As soon as we stepped out of our car, we were swarmed by a group of about eight men all asking us to come check out their shops after seeing the caves. It is really amazing how the caves are laid out, there are twenty eight of them and they follow the river in the shape of a U. Each cave has it’s own unique identity, although many follow a similar pattern of large stone columns along the outside of the room, with intricate paintings on the walls and a large Buddha statue opposite the entrance.
It is astounding when standing inside of one of these caves and thinking about how much rock had to be chiseled out to form a hollow structure. On top of that they used primitive tools to create amazingly intricate work.
DINNER IN AURANGABAD
That night in Aurangabad we went to a restaurant that was suggested to us called Bohj. It was the most interesting dinner experience of my life. We were seated and immediately they brought each of us a large platter with five small bowls arranged around the outside. We had four servers bring us different sauces and spices until the platter was almost full. After the last server brought us three different types of bread, dinner was served. I think we finished eating in fifteen minutes, paid our bill and we were done. The whole experience was a whirlwind but awesome at the same time. Everything had tons of flavor and it cost each of us about $3.50!!
The next morning we headed to the Ellora caves, another UNESCO World Heritage site. Once again we encountered some unusual obstacles in the road including a pack (or whatever you call them) of about 100 goats and we saw our first camel (no picture 🙁 ) The Ellora caves were also very impressive, they represent three different religions; Buddhist, Hindu and Jain. Many of the caves are similar to the Ajanta caves, except cave number one which is the most spectacular.
We followed up the Ellora caves by climbing up to the Daulatabad fort near in Devagiri.
The fort was founded in the 11th century under King Bhillama the 5th and was used in many victorious battles. It sits on top a large hill overlooking the city of Aurangabad. Our driver dropped us off at a parking lot at the bottom and escorted us to where we start the short but daunting climb. When we first entered the fort we walked along a stone pathway lined with gardens, small temple looking structures and monkeys! Lots of monkeys!

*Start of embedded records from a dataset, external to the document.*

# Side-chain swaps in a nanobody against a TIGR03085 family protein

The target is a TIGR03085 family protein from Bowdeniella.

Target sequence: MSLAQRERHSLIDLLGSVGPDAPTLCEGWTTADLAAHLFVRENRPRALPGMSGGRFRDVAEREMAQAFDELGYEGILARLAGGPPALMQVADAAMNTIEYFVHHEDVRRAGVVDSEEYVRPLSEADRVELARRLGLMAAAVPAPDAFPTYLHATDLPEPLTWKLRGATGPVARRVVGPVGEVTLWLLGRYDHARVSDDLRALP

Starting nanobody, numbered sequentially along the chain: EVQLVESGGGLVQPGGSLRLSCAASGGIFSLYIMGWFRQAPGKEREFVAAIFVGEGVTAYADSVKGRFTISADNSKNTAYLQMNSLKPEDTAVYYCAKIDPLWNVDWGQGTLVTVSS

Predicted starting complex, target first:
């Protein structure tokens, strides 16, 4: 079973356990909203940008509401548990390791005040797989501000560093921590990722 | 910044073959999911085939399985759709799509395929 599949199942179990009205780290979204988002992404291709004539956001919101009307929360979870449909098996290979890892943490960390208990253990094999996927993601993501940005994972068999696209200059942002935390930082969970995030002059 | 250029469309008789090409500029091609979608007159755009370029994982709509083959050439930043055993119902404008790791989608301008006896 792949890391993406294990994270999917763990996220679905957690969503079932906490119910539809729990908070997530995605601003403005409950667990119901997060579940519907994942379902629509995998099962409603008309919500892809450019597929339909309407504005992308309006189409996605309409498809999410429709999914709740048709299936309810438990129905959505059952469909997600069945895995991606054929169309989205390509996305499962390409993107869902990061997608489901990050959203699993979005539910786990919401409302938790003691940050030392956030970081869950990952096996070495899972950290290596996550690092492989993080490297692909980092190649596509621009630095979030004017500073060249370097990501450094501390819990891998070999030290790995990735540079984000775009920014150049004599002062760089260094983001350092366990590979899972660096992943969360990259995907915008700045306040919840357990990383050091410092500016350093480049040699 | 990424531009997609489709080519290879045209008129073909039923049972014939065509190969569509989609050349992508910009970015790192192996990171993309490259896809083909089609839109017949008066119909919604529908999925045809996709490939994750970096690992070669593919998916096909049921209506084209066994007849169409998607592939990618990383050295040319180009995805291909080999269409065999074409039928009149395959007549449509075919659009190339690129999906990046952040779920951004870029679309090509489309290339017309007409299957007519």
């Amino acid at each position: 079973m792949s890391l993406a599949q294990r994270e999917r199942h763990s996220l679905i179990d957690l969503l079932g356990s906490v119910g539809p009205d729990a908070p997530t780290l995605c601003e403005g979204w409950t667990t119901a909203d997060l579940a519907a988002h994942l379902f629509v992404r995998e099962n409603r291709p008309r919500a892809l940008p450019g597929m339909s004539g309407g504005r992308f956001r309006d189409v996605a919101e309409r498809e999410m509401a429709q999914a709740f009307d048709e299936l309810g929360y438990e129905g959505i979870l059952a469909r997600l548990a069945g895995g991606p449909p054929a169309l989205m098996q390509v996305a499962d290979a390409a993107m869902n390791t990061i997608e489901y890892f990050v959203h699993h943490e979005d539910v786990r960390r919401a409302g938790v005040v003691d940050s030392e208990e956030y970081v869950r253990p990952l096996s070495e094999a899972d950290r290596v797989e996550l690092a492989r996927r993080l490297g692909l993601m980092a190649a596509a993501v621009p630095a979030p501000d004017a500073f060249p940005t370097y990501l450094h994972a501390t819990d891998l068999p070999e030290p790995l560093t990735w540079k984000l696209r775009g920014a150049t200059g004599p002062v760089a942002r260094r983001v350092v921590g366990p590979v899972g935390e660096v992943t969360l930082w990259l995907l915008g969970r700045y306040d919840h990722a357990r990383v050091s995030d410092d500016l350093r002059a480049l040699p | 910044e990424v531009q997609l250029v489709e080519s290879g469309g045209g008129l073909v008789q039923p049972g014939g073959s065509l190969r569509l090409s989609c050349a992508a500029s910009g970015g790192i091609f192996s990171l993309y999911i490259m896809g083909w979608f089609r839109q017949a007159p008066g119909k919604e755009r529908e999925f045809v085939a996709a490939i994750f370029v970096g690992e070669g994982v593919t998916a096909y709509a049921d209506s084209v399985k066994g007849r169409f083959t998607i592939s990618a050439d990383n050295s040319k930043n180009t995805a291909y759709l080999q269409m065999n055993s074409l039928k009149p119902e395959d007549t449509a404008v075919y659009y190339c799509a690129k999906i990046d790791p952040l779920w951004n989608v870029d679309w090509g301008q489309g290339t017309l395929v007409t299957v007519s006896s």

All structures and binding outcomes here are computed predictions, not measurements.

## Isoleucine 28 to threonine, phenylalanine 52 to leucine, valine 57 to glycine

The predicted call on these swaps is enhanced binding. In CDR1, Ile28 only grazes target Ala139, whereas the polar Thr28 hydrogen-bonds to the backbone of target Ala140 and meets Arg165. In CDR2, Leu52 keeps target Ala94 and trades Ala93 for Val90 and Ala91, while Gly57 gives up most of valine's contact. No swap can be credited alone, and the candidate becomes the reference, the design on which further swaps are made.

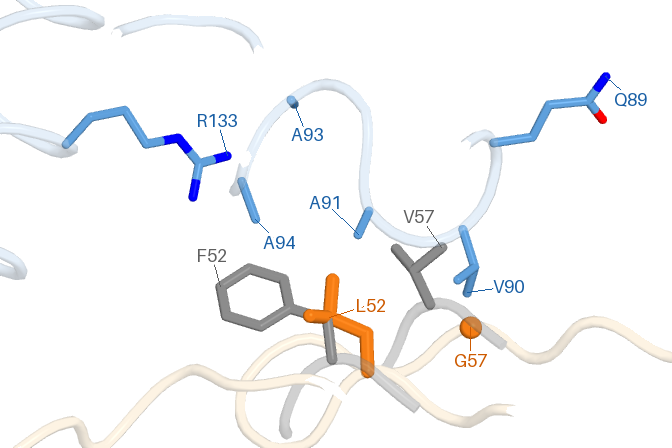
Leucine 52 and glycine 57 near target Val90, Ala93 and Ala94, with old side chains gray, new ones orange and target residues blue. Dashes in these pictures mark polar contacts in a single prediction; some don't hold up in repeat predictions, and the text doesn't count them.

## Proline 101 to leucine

At the end of the pathway we entered a huge wooden castle gate with a small door within it called a wicket gate. As we continue climbing up stair after stair the views of the area become more spectacular. We weaved through dark narrow hallways, crossed a bridge over a moat and entered through doors with huge metal spikes and as tall as two Andre the Giants! Finally at the top we could see the details of the fort structure and surrounding walls now covered with greenage. A beautiful and spontaneous addition to the day!